** EXERCISE REQUIREMENTS **
What to return is the tail of the data, from the line that contains "Researcher: And A54N with I98E?" down to the last line, copied exactly.

(Stored data entries)
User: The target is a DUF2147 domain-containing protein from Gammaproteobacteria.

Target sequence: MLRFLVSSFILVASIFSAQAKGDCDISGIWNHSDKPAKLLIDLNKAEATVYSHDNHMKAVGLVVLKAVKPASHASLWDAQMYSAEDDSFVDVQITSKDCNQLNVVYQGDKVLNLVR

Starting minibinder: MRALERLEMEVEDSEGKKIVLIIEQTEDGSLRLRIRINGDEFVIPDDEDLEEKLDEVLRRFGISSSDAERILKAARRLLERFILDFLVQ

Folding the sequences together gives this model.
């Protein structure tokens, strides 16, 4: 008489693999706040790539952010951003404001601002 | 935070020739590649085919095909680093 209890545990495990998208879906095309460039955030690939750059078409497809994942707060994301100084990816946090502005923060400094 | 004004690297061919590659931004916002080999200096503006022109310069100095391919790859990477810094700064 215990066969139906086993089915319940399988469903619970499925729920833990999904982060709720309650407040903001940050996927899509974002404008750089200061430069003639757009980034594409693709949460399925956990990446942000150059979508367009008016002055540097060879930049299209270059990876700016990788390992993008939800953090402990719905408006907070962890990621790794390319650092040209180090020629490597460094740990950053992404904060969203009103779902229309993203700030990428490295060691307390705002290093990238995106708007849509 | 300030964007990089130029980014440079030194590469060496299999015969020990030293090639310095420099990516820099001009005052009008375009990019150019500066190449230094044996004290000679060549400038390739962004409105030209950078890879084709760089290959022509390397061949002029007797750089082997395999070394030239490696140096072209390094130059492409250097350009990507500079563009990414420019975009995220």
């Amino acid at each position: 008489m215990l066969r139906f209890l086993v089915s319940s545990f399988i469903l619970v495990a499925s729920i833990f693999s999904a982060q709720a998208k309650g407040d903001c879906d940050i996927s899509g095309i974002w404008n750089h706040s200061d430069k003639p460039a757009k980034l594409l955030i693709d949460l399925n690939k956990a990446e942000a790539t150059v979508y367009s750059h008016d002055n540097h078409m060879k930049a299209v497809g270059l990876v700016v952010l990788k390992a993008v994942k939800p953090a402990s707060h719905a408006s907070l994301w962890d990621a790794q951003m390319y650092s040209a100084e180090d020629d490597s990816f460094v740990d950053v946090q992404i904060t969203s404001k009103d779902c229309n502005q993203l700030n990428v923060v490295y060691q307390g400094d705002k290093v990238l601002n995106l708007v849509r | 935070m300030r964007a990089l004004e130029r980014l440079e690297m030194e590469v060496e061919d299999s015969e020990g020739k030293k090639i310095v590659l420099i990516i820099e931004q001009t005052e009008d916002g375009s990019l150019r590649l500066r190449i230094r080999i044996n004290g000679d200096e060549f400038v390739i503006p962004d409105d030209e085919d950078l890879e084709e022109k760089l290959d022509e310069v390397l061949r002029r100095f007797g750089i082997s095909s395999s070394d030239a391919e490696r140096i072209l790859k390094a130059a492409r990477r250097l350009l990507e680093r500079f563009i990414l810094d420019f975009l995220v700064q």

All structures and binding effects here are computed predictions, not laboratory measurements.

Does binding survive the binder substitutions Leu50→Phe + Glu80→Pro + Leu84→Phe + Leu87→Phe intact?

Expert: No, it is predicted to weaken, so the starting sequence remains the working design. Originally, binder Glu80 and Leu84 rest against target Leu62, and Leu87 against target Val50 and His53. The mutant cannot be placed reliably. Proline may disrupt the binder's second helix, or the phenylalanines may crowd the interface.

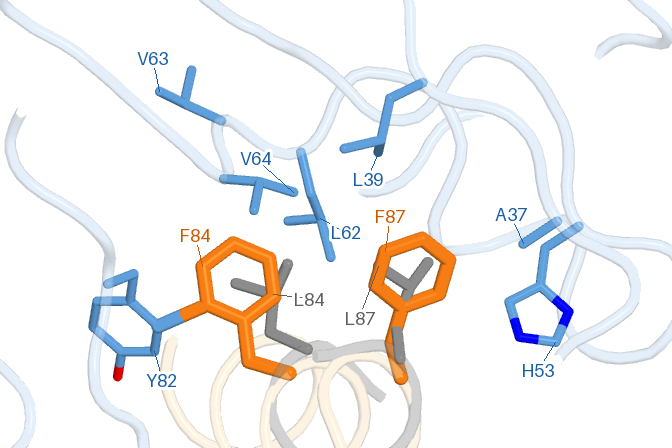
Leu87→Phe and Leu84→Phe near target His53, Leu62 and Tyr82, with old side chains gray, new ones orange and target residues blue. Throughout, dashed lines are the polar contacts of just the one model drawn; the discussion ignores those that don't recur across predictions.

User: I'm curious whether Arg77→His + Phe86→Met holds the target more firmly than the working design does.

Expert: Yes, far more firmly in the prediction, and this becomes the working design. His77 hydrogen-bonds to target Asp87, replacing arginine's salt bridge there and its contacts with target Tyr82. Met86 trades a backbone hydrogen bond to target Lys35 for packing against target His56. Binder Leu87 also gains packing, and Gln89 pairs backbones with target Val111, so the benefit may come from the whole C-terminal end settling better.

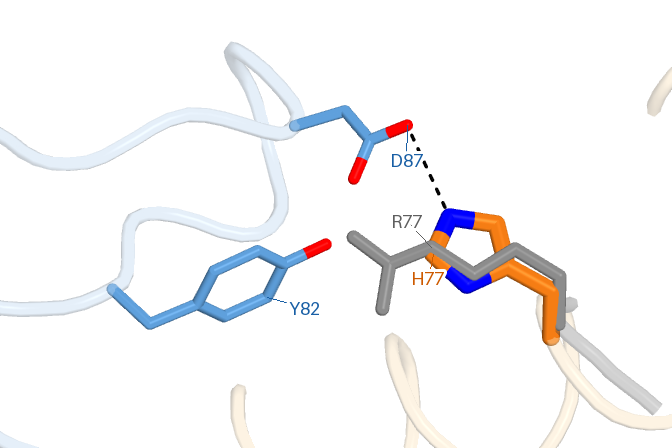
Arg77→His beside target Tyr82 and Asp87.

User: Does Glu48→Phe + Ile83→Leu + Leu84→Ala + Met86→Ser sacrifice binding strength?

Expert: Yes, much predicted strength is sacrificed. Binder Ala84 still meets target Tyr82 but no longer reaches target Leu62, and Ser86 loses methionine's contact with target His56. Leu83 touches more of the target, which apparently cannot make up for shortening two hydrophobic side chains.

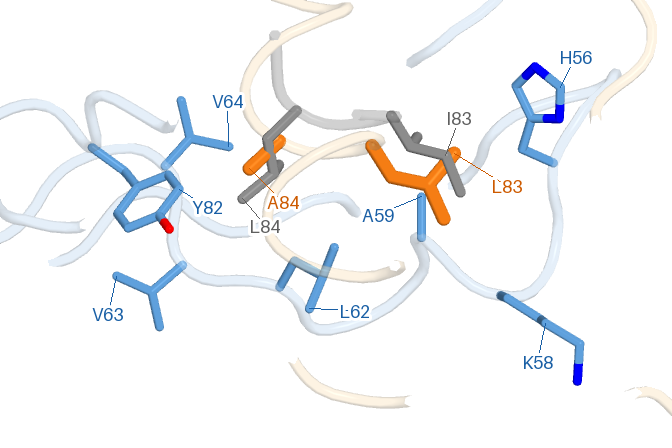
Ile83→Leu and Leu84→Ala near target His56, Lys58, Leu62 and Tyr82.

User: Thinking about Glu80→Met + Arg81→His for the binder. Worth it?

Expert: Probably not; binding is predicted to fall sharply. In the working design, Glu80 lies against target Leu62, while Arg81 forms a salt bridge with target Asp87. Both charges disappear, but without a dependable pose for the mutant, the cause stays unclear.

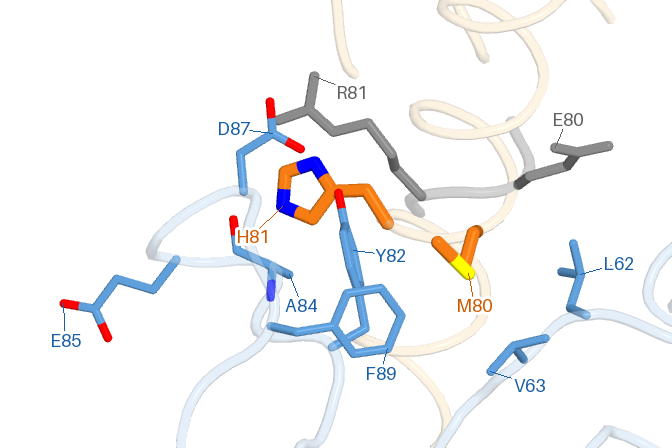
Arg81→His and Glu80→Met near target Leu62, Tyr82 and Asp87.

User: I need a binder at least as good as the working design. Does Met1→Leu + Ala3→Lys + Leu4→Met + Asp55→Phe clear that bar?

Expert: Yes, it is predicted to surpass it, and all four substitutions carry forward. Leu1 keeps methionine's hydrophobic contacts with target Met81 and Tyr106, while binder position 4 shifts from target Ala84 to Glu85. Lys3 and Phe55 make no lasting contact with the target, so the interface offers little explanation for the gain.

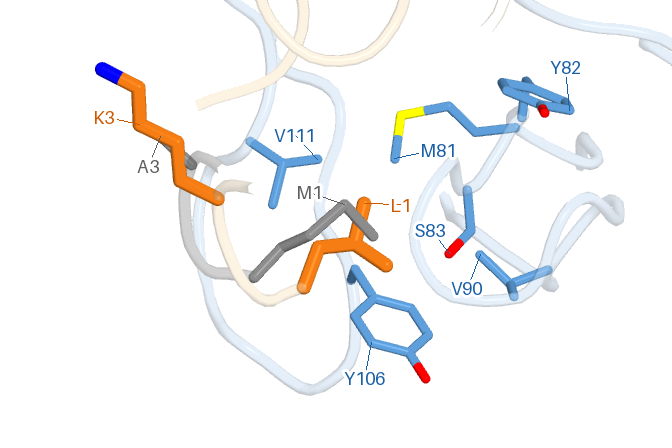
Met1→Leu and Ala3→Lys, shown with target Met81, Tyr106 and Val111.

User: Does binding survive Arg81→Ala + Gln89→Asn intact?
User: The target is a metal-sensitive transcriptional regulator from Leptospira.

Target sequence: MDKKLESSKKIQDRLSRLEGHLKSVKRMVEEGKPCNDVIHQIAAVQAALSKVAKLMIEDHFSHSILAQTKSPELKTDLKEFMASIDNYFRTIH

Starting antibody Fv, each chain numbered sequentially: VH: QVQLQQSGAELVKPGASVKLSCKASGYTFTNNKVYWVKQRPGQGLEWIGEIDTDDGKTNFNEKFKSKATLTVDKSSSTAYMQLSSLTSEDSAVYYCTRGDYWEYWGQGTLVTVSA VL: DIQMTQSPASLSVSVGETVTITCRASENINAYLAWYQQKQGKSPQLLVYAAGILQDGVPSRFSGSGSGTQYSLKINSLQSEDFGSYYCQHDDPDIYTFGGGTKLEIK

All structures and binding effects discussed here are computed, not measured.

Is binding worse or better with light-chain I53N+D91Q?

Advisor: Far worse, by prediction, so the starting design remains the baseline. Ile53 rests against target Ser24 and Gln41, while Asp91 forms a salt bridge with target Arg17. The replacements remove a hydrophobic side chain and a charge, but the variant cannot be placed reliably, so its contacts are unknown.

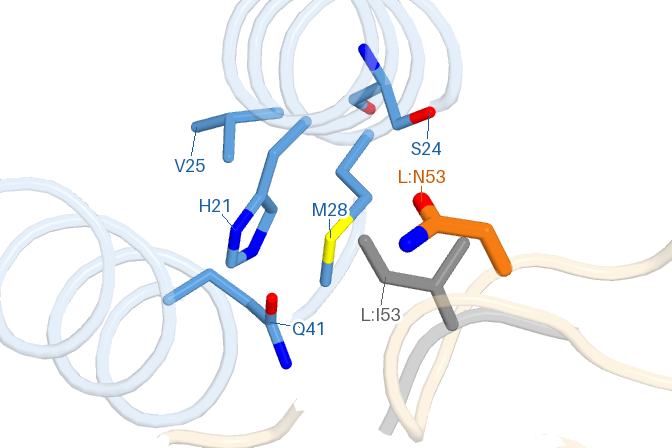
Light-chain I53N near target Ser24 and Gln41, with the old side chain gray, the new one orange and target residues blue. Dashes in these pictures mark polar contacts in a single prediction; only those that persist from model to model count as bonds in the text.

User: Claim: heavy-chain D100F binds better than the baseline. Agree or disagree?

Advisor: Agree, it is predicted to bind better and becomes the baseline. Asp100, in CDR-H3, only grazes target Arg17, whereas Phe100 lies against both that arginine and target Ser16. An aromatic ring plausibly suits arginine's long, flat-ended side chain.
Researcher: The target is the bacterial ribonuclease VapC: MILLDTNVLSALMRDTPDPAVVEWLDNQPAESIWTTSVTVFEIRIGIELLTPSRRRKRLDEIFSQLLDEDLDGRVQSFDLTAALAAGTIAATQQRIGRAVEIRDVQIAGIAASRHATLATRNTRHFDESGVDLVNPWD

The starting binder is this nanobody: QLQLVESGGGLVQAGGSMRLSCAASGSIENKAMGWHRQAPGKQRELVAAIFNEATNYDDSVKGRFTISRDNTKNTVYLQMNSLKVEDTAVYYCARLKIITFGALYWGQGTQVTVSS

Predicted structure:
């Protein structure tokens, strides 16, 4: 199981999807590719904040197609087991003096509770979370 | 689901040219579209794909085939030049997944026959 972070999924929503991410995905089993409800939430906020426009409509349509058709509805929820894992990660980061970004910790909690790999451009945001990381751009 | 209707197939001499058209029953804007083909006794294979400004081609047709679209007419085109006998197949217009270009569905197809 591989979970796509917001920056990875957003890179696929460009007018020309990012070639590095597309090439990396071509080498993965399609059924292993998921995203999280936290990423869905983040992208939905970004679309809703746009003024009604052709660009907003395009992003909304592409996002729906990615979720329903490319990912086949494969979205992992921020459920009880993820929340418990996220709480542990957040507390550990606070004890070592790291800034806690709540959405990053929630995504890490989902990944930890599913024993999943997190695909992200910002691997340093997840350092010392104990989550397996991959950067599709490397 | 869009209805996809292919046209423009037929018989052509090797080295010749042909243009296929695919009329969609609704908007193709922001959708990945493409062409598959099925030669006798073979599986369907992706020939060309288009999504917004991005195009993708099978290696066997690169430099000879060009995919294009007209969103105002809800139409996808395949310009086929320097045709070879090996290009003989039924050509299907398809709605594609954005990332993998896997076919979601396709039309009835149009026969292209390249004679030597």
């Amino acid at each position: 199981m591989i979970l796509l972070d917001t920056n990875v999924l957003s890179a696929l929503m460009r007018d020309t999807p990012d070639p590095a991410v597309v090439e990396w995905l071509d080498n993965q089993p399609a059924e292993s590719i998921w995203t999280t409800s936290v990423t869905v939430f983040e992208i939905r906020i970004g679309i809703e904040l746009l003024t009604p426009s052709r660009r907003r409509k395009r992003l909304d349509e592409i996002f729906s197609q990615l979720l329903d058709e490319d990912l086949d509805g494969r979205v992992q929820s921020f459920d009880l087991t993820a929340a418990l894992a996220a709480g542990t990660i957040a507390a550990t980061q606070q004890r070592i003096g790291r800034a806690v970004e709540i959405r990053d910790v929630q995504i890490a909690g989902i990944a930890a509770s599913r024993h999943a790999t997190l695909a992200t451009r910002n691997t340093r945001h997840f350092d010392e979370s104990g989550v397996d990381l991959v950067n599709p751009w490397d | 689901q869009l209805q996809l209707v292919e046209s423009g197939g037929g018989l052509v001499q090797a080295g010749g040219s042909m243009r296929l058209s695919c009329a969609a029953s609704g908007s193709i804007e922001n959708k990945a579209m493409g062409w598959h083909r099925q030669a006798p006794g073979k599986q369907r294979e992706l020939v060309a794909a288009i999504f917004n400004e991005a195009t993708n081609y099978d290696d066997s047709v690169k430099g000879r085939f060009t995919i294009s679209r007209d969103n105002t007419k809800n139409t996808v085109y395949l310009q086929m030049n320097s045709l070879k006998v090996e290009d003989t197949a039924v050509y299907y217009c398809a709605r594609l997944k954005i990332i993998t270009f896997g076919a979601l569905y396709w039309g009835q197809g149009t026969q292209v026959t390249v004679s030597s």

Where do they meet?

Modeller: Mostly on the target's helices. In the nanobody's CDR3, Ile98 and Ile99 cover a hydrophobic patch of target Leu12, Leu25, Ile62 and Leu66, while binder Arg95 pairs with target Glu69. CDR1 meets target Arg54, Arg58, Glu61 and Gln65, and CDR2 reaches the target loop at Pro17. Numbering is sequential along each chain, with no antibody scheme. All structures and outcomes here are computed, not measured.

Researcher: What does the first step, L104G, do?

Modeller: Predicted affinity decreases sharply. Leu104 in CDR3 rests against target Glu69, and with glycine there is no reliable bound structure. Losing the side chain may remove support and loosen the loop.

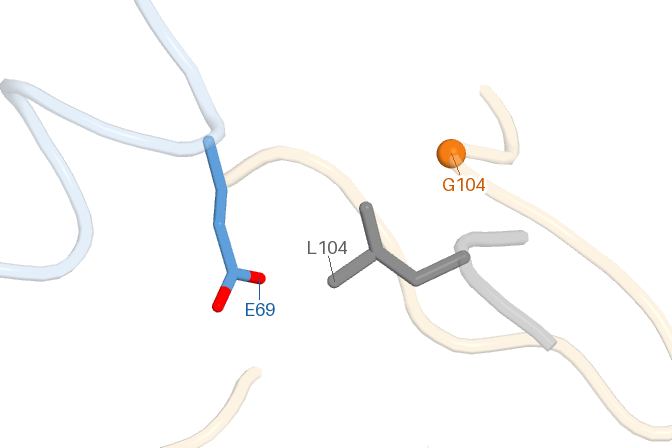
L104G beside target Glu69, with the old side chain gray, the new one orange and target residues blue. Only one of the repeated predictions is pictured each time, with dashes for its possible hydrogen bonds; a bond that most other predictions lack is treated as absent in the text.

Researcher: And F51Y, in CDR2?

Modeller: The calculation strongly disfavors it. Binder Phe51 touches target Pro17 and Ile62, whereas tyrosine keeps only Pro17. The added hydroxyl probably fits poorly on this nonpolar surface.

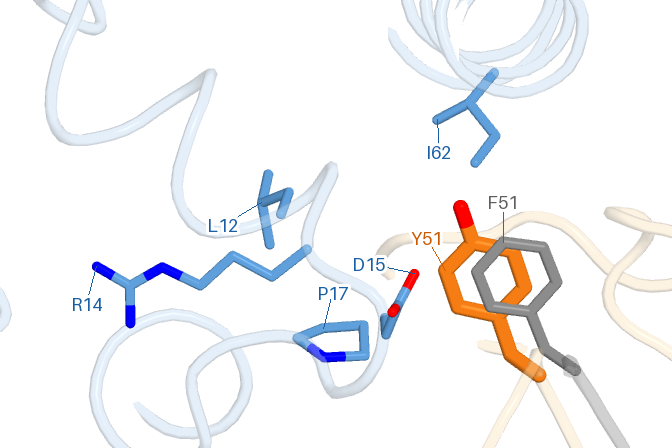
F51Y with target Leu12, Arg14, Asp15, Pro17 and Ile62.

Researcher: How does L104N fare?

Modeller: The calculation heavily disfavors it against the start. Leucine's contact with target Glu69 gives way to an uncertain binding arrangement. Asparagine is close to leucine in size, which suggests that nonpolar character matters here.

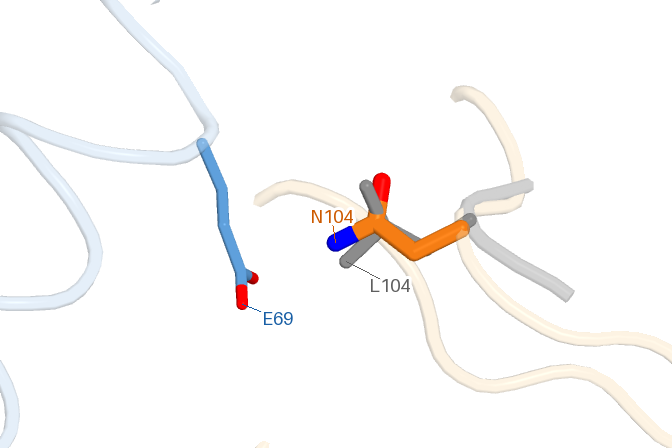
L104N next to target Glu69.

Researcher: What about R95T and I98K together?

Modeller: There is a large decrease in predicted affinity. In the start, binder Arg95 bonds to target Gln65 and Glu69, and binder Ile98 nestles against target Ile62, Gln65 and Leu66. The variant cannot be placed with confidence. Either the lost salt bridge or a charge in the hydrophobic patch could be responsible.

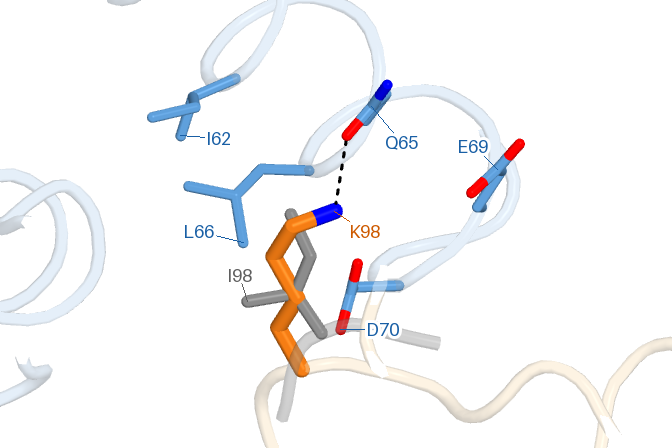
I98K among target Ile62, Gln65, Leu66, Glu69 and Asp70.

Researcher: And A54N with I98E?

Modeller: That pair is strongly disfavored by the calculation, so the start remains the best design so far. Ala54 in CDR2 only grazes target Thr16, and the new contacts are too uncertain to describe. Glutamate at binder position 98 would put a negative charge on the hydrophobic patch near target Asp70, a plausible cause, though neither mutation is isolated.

** EXPECTED ANSWER **
Researcher: And A54N with I98E?

Modeller: That pair is strongly disfavored by the calculation, so the start remains the best design so far. Ala54 in CDR2 only grazes target Thr16, and the new contacts are too uncertain to describe. Glutamate at binder position 98 would put a negative charge on the hydrophobic patch near target Asp70, a plausible cause, though neither mutation is isolated.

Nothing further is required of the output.